Mashon Ranjeet Singh, Nair Sona, Sawant Pratibha, Colah Roshan B, Ghosh Kanjaksha, Das Sheila
Department of Hematopathology, Christian Medical College, Ludhiana, Punjab, India.
Indian J Hum Genet. 2013 Jul;19(3):352-4. doi: 10.4103/0971-6866.120822.

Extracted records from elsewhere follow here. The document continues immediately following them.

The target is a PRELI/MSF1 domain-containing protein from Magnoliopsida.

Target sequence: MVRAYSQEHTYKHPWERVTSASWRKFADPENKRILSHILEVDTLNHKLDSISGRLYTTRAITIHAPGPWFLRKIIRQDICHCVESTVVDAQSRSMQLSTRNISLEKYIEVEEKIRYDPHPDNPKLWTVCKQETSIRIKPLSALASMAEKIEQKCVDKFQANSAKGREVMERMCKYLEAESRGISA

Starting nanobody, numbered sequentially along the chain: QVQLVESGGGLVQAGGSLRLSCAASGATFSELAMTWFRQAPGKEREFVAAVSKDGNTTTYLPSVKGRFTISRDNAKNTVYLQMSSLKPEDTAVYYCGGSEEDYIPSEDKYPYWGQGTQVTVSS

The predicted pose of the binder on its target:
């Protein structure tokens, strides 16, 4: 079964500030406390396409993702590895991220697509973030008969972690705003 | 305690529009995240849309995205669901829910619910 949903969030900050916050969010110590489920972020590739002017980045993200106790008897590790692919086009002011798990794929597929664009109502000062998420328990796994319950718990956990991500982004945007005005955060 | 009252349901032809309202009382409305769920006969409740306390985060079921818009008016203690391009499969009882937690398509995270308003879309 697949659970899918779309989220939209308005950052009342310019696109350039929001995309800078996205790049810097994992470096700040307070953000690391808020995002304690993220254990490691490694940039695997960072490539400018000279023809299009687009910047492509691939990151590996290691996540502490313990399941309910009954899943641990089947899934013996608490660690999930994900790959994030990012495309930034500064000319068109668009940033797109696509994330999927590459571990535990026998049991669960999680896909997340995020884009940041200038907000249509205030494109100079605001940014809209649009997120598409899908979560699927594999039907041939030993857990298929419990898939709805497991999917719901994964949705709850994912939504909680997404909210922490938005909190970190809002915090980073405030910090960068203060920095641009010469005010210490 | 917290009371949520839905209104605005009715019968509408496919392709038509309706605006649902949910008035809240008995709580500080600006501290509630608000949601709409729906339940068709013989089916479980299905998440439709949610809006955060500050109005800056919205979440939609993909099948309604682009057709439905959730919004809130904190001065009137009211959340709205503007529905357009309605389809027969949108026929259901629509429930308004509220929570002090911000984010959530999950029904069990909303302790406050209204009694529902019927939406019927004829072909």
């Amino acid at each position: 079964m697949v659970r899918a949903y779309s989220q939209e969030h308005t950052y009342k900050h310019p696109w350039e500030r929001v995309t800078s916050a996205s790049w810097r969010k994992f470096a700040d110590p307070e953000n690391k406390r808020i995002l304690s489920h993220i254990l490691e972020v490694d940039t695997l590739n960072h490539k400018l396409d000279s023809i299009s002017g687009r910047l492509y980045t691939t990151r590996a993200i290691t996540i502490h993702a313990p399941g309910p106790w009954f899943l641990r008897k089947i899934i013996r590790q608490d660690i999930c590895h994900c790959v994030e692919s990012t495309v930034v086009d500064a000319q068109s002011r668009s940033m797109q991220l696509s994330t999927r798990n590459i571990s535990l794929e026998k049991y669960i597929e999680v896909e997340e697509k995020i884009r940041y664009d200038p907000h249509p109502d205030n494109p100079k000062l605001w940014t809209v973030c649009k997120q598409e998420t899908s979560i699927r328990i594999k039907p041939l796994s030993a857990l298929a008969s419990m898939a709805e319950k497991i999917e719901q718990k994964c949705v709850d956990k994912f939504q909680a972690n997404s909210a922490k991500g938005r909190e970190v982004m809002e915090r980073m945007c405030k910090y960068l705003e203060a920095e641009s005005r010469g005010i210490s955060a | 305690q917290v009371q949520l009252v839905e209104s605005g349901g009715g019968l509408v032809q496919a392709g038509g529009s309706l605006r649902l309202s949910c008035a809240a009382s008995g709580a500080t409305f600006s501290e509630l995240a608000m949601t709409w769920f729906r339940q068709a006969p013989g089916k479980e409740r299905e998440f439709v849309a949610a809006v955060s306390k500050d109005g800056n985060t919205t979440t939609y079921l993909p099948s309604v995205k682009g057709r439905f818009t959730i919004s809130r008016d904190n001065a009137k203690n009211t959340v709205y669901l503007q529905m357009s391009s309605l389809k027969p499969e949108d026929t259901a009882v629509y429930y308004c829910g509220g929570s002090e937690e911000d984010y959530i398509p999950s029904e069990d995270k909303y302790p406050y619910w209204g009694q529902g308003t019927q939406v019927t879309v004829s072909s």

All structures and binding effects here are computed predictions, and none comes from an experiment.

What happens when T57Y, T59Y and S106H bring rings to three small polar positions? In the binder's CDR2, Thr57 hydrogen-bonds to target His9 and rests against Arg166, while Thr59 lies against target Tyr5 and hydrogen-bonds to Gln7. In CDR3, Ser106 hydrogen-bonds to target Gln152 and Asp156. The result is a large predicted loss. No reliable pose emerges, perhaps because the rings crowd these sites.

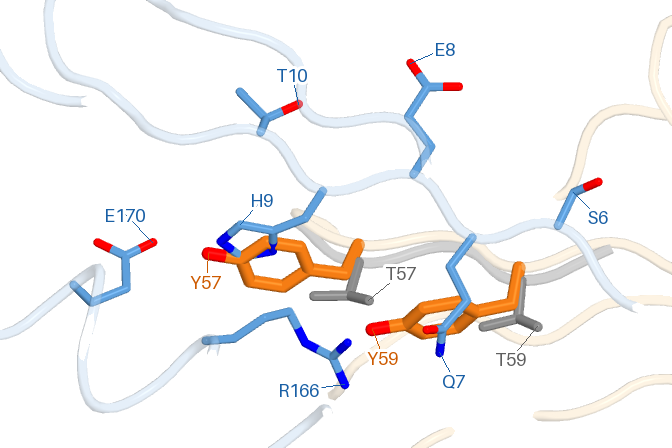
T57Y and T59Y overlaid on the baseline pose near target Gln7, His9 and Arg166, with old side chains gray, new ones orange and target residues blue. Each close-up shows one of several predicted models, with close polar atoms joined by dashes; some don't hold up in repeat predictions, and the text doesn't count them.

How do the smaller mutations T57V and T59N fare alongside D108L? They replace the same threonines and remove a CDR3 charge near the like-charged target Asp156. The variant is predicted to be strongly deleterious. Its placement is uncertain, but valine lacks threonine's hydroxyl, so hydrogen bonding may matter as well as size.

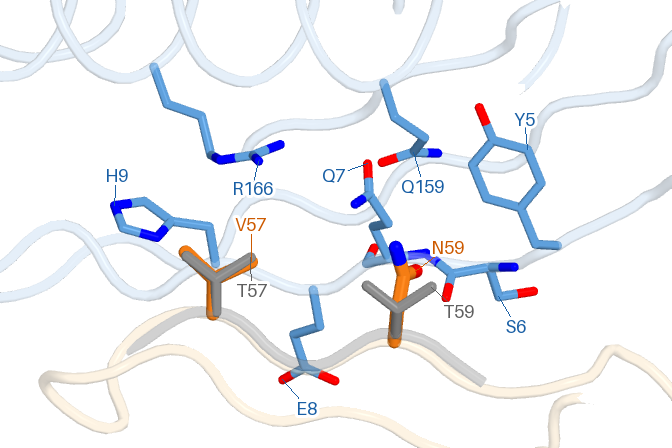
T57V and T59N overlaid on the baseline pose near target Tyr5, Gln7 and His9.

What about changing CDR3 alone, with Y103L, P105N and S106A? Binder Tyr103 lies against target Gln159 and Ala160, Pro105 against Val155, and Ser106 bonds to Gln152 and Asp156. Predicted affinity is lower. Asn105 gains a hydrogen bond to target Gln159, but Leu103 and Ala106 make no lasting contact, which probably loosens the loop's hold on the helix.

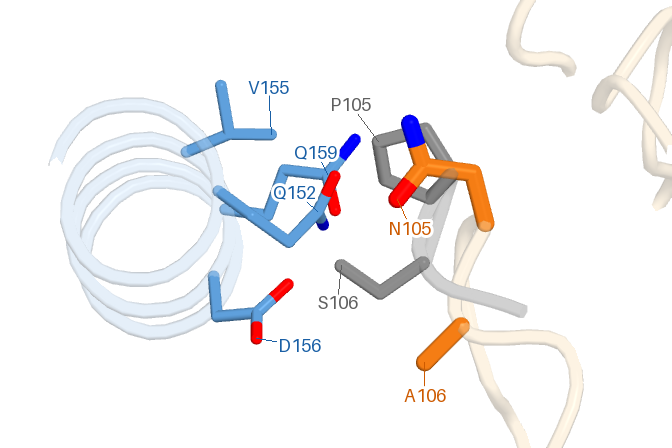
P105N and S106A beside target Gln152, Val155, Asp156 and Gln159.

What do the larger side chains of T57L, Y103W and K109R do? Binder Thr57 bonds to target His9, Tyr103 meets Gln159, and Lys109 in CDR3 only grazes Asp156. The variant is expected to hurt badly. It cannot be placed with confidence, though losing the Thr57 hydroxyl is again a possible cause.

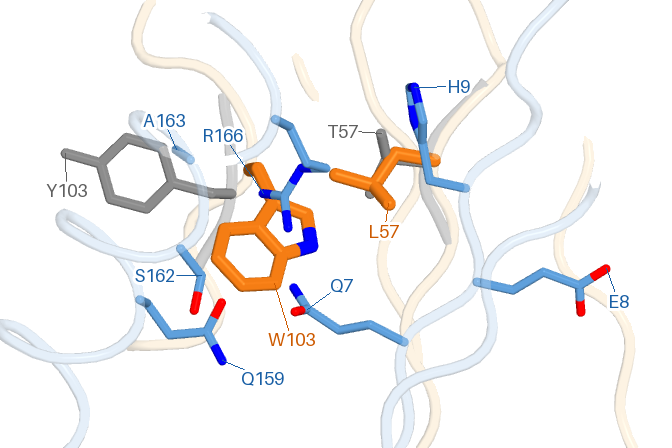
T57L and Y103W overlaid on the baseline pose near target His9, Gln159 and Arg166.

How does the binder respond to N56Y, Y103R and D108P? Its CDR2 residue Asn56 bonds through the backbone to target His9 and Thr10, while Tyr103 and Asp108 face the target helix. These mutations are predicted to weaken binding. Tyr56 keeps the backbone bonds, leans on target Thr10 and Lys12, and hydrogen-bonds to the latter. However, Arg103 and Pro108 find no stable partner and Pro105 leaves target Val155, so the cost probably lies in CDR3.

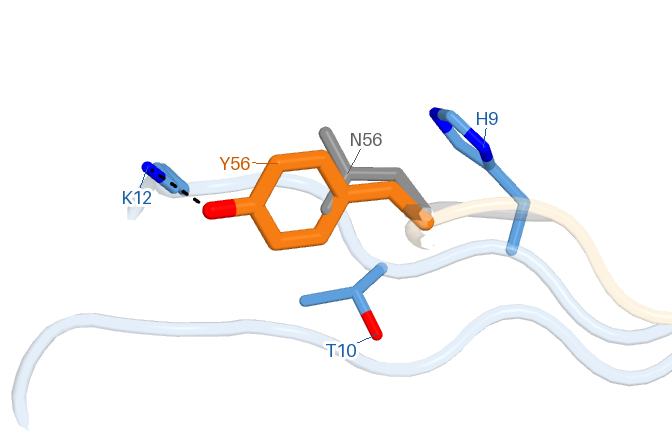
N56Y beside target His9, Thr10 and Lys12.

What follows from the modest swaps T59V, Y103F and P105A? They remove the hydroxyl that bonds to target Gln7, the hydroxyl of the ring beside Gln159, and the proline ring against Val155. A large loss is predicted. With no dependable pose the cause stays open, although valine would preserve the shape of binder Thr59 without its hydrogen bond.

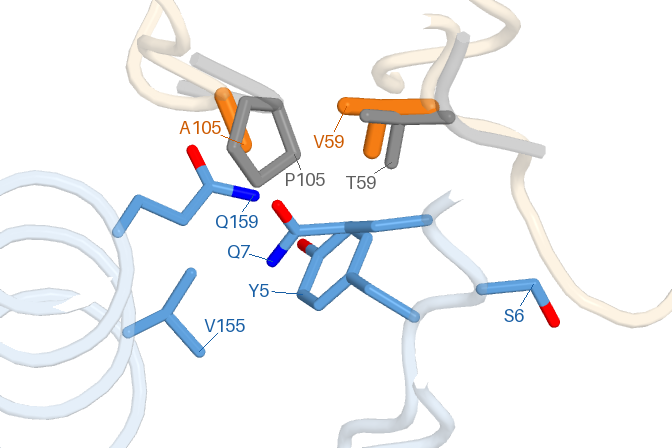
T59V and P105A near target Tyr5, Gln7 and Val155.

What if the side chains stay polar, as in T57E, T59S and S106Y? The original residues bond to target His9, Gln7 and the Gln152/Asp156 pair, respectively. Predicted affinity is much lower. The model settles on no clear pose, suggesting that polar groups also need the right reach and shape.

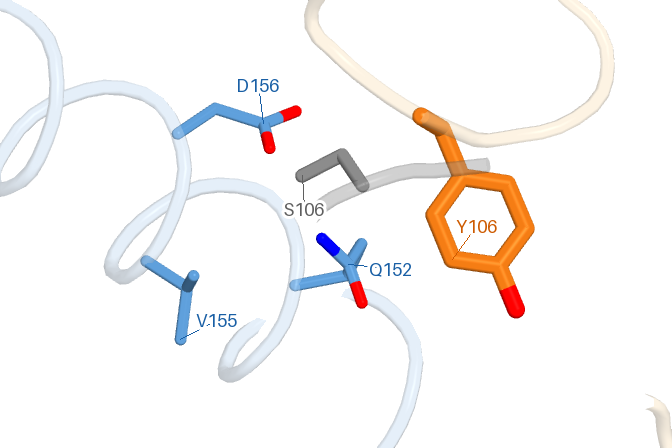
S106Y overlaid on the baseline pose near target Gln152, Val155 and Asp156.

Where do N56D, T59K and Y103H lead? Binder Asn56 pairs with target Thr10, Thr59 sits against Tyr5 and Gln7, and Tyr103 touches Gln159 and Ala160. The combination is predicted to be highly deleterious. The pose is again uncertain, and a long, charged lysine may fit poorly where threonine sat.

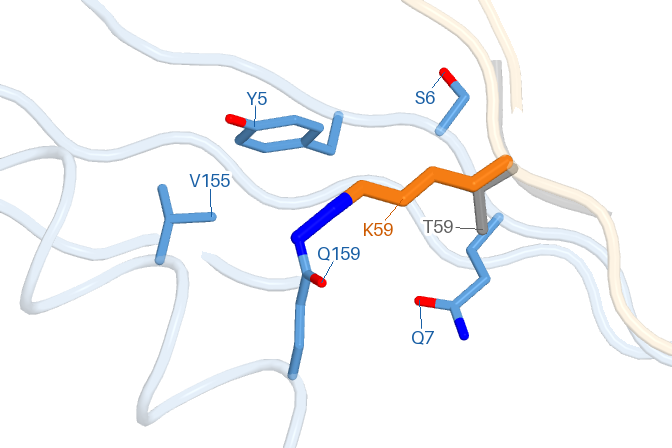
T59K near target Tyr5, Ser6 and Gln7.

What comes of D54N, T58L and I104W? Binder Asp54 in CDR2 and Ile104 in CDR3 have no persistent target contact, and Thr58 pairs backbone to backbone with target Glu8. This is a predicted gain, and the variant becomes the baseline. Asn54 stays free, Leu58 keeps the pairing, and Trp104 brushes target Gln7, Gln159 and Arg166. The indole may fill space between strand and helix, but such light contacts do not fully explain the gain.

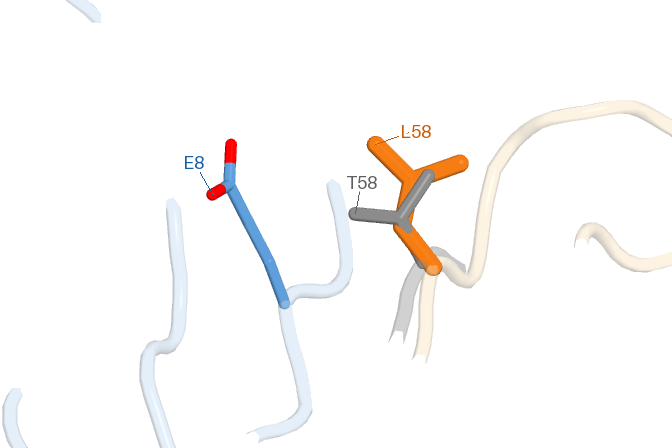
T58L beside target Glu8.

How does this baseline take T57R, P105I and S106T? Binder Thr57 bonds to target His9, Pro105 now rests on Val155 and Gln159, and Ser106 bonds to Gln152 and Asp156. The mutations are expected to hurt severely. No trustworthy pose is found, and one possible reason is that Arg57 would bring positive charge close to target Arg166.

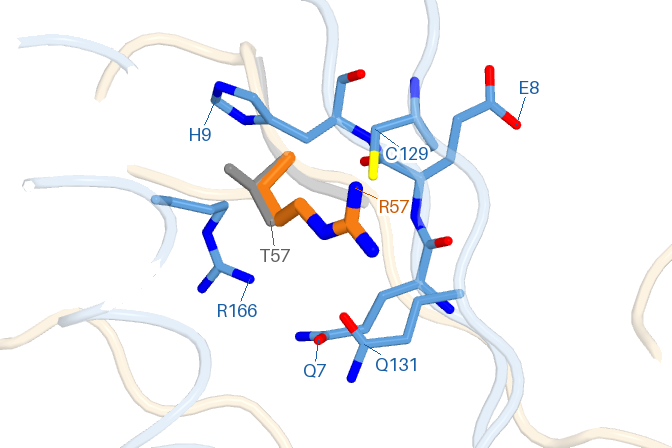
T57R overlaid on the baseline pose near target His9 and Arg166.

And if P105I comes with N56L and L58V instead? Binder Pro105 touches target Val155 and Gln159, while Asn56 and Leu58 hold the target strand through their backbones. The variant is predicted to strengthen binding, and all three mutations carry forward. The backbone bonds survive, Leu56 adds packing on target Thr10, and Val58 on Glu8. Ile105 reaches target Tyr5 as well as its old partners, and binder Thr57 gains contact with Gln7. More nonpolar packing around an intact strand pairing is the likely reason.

Structural hemoglobin (Hb) variants are mainly due to point mutations in the globin genes resulting in single amino acid substitutions. Until date, about 200 alpha chain variants have been identified and they are usually detected during the hemoglobinopathy screening programs. Under a community control program for hemoglobinopathies, which involved screening of antenatal cases followed by prenatal diagnosis if indicated. Here, we report a rare alpha globin gene variant Hb Fontainebleau [a21(B2)Ala>Pro] detected in the heterozygous condition in a 35-year-old pregnant lady screened during this program. This is the second report of this alpha globin variant from India. Unlike the earlier case from India where Hb Fontainebleau was reported in a neonate who was also a carrier of Hb Sickle and had no clinical problems, this case presented with a bad obstetric history associated with the secondary infertility. However, the presence of the variant and the obstetric complications may be unrelated.
结构性血红蛋白(Hb)变异主要是由于珠蛋白基因中的点突变导致单个氨基酸替代。迄今为止,已鉴定出约200种α链变异,它们通常在血红蛋白病筛查项目中被检测到。在一个血红蛋白病社区控制项目中,该项目包括对产前病例进行筛查,如有必要则进行产前诊断。在此,我们报告在该项目筛查的一名35岁孕妇中检测到一种罕见的α珠蛋白基因变异Hb枫丹白露 [α21(β2)丙氨酸>脯氨酸],其为杂合状态。这是该α珠蛋白变异在印度的第二篇报道。与印度之前报道的病例不同,之前报道的是一名新生儿携带Hb枫丹白露,同时也是Hb镰刀型的携带者且无临床问题,而本病例有不良产科病史并伴有继发性不孕。然而,变异的存在与产科并发症可能并无关联。